When I look around at all the
Western families that fall apart—all the grown sons and daughters who can't
stand to be around their parents or don't even talk to them—I have a hard time
believing that Western parenting does a better job with happiness.
Beyond its clumsy and invidious
comparisons, which are unbecoming to a Yale Law School professor one would hope
is capable of more nuanced thinking, the book is intellectually dishonest. "There
is no rest for the Chinese mother…" Chua kvetches, "… no time to
recharge, no possibility of flying off with friends for a few days to mud
springs in California." Here, she manages to both play the martyr and
skewer her hedonistic Western friends, as if her decisions were forced upon
her.
When
her daughters pipe up with a squeak of rebellion, and complain that she's
really pushing them for the vicarious rewards, Chua pretends to have a moment
of introspection and questions her own motives: "My answer, I'm pretty
sure, is that everything I do is unequivocally 100% for my daughters. My main
evidence is that so much of what I do with Sophia and Lulu is miserable,
exhausting, and not remotely fun for me." The woman is a lawyer and her "evidence"
for a lack of self-interest in her maniacal pursuit of successful children is
that the quest causes her pain? Freud to Amy: have you ever wondered if your
lack of self-worth is what drives you to live a miserable and exhausting life,
and to tear down your children in an attempt to make yourself feel better?
The biggest
irony of Battle Hymn of the Tiger Mother,
though, is how sloppily written and unimaginative it is. I shudder to think of
the punishment that would have been exacted on Sophia and Lulu if they played
their instruments with the disdain for style, form, and detail that their
mother's book displays. Chua venerates hard work, but the easy adjectives and
lazy language she employs are symptoms of the lack of rigor that she accuses
Western parents of tolerating, if not encouraging.
Of
course, it can be easy and unfair to trot out examples of embarrassing prose
and preposterous "insights" in a review, but in the context of a book
written by a mom who pridefully forced her daughter to do 2,000 math problems
when she came in second in her class, at least one deserves to be duly noted.

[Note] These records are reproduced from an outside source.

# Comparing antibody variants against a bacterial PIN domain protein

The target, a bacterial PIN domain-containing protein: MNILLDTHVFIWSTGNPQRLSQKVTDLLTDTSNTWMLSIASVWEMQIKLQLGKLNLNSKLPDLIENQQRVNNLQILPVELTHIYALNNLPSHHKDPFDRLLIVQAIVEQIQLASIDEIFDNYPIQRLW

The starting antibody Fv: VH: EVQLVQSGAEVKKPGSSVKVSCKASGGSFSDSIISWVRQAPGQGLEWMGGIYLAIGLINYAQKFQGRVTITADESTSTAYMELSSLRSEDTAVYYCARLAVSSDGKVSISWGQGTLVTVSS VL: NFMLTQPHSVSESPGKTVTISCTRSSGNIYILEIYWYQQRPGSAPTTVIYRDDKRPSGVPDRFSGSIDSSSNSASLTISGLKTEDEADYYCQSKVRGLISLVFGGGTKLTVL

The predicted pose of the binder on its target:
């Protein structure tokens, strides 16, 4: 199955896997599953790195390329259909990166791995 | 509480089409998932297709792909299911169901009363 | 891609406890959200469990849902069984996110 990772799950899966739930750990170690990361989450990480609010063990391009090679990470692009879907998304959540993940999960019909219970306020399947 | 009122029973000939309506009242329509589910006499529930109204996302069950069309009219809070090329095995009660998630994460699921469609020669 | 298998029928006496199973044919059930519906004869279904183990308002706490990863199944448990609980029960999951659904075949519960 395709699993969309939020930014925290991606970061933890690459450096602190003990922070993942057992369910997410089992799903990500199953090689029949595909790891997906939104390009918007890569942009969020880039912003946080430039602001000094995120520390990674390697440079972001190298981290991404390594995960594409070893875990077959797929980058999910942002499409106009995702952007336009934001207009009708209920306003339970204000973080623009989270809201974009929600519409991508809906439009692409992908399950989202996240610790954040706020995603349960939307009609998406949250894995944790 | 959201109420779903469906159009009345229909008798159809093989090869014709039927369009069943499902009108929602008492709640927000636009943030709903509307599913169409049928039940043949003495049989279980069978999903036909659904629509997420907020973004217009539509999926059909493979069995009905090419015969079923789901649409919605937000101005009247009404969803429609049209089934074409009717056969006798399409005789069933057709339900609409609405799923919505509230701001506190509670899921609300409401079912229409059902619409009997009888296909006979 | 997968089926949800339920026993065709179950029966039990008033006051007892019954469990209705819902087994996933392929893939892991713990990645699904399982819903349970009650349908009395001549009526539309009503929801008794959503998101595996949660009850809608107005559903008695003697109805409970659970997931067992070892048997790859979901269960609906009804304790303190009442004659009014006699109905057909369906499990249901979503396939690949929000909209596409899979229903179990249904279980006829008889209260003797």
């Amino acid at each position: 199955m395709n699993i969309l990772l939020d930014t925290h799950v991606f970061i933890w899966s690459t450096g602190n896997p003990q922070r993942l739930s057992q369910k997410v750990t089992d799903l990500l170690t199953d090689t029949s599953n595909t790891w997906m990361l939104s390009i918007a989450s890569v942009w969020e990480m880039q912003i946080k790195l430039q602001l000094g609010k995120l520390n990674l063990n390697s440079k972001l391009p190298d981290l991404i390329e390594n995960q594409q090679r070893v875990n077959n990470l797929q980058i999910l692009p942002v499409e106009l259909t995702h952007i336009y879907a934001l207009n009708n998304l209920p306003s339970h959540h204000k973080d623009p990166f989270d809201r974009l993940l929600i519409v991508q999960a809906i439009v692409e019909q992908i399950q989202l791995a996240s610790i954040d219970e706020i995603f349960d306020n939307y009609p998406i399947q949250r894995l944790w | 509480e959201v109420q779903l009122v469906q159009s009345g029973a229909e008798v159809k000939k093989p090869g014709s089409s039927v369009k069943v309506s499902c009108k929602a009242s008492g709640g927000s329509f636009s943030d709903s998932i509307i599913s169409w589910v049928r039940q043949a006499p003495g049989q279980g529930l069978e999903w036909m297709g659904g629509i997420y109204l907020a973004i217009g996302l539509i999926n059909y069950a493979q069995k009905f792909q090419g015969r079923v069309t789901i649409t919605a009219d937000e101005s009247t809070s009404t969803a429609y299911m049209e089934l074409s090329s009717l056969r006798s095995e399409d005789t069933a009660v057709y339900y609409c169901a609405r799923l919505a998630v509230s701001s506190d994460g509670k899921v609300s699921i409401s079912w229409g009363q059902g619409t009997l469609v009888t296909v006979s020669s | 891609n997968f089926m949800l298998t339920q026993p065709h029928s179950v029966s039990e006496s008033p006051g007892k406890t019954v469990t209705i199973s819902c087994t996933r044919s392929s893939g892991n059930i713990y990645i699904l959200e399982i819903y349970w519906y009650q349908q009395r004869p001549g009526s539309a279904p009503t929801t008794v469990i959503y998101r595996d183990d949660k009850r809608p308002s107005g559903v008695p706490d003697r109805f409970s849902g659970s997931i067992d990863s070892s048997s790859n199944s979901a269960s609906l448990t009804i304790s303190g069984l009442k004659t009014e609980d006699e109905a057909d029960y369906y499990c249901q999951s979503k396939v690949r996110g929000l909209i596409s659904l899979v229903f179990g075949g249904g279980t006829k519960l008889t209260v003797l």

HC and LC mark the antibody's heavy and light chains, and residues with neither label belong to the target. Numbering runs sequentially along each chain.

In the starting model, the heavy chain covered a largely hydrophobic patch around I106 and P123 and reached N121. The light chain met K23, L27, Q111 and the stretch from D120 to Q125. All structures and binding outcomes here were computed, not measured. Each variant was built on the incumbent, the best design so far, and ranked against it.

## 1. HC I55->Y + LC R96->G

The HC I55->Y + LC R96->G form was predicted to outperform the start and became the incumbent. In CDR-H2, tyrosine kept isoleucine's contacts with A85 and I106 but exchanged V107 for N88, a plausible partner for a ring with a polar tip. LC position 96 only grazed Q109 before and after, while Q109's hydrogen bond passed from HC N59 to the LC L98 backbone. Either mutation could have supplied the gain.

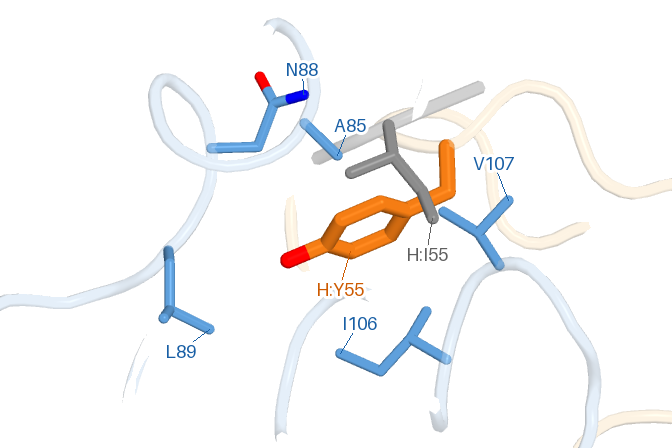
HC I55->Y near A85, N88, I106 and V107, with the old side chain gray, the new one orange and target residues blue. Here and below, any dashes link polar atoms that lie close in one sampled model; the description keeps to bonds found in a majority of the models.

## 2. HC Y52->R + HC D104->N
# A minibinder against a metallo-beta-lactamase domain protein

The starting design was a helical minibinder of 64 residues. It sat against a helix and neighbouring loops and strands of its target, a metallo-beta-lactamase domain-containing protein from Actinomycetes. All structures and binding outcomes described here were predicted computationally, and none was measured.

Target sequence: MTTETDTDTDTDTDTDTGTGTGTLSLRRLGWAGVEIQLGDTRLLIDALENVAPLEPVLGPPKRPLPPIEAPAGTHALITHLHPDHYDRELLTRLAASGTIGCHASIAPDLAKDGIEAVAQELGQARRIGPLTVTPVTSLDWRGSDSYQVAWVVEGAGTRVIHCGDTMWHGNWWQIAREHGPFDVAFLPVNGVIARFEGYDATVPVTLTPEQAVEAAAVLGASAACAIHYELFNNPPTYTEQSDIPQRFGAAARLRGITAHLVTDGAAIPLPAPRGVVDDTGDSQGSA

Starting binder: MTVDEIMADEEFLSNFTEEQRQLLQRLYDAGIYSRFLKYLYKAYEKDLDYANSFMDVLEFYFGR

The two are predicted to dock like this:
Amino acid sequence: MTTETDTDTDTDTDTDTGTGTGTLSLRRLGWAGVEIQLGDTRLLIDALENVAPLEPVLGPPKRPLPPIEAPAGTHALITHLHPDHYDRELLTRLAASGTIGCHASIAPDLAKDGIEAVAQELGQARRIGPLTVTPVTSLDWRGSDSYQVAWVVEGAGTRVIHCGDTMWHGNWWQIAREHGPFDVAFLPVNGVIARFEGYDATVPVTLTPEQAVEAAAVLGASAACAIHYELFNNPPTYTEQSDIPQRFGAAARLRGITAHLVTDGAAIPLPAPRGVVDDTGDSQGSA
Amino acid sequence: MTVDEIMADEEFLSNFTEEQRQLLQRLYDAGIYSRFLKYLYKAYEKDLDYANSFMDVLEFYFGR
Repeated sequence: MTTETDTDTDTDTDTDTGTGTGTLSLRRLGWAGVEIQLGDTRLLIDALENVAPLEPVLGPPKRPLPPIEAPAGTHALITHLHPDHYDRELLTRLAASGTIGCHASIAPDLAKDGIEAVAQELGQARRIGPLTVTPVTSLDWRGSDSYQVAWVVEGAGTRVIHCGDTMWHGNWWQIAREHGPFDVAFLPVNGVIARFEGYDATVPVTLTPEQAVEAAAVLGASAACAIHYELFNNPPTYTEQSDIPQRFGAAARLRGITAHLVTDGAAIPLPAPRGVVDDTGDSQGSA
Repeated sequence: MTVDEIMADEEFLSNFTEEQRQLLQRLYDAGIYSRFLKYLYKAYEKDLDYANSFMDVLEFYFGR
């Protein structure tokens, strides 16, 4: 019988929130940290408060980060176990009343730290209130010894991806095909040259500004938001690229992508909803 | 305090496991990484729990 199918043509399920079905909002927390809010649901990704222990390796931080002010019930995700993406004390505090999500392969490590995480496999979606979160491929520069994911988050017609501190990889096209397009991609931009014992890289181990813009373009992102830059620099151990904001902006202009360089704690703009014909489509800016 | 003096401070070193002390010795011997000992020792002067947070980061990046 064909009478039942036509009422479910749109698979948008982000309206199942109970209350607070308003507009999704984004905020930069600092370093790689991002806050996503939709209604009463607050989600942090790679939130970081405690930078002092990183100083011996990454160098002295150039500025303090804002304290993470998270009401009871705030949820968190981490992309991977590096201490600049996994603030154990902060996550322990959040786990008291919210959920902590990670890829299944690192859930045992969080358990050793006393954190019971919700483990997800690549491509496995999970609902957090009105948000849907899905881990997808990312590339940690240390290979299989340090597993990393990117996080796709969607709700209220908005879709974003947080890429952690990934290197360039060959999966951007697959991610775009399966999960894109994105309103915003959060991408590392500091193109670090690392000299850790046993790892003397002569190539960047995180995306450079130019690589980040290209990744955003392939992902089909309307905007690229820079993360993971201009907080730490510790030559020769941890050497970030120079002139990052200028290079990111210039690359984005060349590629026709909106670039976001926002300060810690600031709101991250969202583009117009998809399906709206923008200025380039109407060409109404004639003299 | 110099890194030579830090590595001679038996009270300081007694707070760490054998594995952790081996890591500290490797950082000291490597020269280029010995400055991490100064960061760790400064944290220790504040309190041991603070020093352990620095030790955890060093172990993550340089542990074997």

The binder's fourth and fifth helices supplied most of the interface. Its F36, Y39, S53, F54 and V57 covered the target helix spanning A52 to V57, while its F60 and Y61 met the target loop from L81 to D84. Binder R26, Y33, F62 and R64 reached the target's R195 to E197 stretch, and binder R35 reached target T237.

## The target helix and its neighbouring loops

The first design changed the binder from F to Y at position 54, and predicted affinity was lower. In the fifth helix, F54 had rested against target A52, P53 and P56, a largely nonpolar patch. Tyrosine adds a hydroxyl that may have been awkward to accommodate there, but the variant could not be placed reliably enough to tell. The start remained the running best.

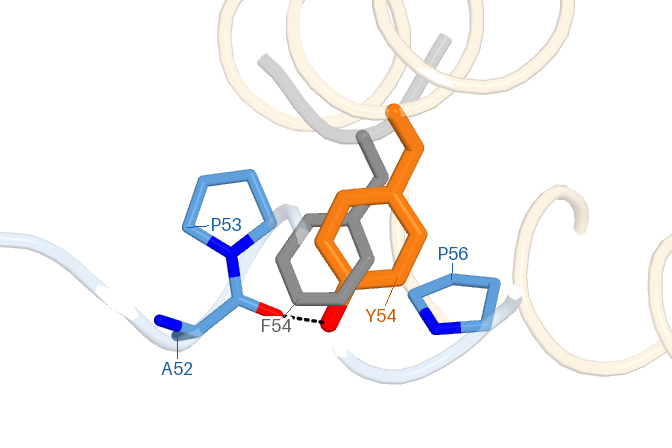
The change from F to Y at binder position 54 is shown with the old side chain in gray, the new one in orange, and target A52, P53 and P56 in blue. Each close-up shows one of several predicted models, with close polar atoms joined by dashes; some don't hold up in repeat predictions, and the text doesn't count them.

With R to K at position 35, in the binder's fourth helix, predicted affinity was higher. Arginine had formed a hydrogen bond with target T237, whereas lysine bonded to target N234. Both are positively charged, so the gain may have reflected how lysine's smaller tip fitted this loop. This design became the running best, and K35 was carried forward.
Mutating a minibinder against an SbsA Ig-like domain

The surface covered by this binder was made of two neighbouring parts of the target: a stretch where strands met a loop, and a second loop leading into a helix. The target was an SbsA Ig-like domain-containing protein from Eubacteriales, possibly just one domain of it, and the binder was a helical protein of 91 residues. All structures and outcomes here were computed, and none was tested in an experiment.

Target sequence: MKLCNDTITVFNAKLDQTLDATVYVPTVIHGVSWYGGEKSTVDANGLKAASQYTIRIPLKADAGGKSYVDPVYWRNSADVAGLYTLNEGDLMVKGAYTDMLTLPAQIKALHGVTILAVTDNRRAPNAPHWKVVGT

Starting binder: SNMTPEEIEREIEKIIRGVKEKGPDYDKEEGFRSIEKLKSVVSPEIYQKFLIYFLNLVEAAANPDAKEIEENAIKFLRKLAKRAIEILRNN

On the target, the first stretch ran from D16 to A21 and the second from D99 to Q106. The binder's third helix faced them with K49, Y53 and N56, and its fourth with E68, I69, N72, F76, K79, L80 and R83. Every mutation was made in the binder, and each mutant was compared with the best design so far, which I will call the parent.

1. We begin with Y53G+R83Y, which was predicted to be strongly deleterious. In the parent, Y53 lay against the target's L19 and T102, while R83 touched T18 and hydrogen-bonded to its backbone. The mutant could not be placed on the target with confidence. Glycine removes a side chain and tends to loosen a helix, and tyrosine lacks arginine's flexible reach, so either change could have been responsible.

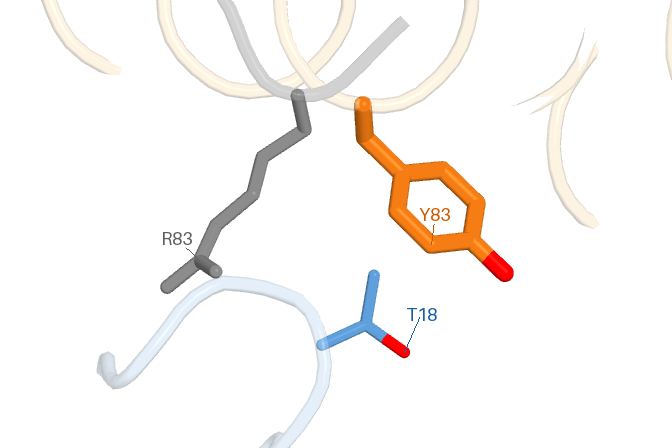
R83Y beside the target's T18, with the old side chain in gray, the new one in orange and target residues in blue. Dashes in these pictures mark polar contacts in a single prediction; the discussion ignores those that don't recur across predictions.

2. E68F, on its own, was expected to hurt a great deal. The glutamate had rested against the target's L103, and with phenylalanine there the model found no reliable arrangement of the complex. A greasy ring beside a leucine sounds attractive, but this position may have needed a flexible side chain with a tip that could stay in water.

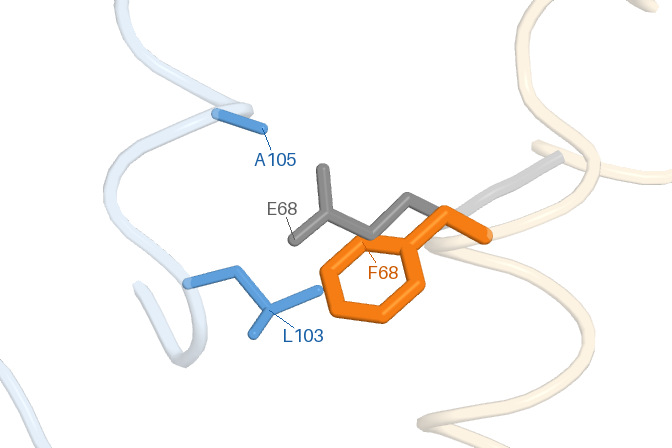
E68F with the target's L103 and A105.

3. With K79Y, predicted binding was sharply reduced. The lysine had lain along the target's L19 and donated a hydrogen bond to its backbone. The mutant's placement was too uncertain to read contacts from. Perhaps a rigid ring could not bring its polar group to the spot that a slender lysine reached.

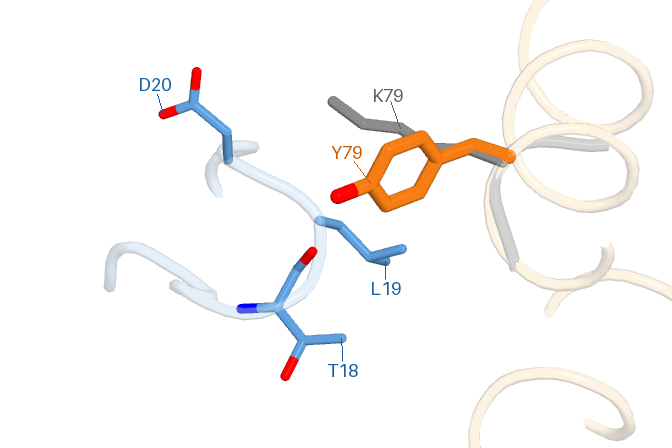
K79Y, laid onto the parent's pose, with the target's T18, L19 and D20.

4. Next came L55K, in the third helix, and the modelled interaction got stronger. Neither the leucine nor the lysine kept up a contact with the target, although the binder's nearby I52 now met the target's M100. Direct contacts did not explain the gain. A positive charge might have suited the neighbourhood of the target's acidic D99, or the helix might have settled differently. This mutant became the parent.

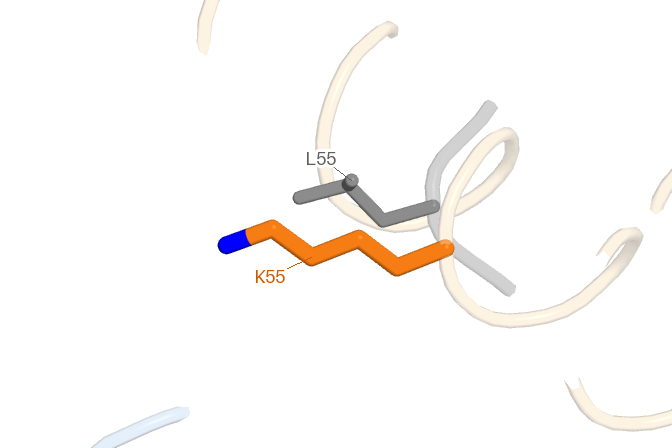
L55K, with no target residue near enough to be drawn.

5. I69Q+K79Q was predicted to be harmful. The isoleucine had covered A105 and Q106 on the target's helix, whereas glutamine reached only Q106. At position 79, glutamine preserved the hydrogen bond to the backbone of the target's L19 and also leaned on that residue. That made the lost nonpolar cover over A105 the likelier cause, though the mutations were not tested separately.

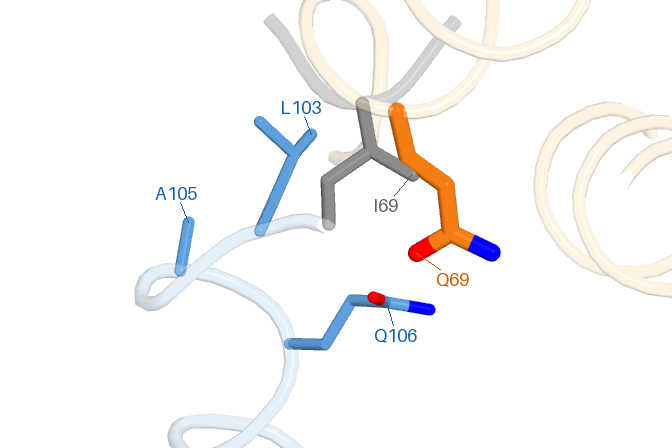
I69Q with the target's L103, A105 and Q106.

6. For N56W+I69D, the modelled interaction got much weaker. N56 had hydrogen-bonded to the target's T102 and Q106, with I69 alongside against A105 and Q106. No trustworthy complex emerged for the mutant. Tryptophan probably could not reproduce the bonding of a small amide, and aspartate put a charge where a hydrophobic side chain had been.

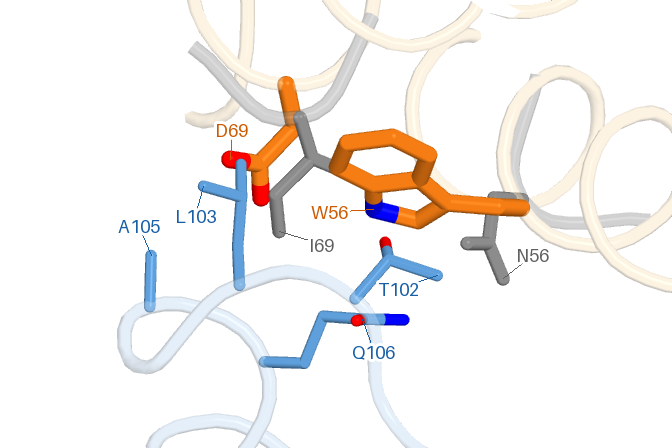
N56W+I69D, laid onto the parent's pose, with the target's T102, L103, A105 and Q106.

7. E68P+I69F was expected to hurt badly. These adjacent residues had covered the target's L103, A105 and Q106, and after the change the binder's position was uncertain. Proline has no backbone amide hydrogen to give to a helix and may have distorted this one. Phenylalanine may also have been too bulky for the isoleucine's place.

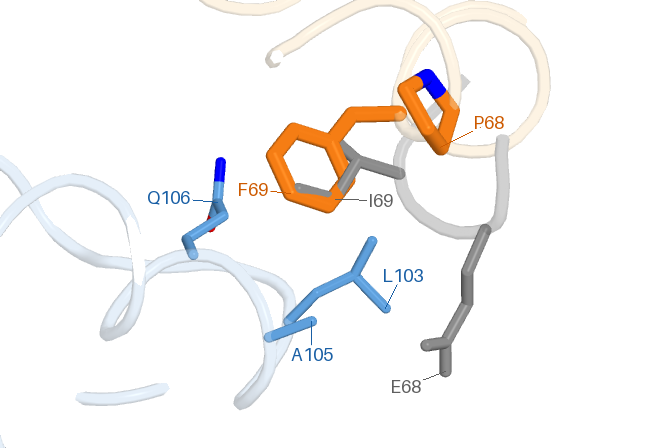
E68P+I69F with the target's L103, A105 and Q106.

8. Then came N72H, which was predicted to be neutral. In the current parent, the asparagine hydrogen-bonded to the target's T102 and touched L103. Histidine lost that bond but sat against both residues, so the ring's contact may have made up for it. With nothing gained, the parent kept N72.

Describing Whiggy and Tory, the family's pet rabbits, Chua writes: "They
were unintelligent and not at all what they claimed to be." How did these
unreliable hares make those claims? On their Facebook pages?
We
have a lot of important issues about parenting and education to discuss today. The
tension between creating self-esteem and encouraging self-awareness, for
example. Or America's slippage in global measures of science mastery. Or how to
make sure that affluence doesn't destroy motivation. These are complex
subjects, but none of them are clarified or amplified by Battle Hymn of the Tiger Mother. In Texas they say "All hat,
no cattle." The literary analogue here is "All title, no book." Chua's
marketing masterpiece has provoked a harsh kind of parental partisanship,
electrifying both sides of the domestic aisle in a fashion that is ultimately
as useless to any real progress as the partisanship in Washington.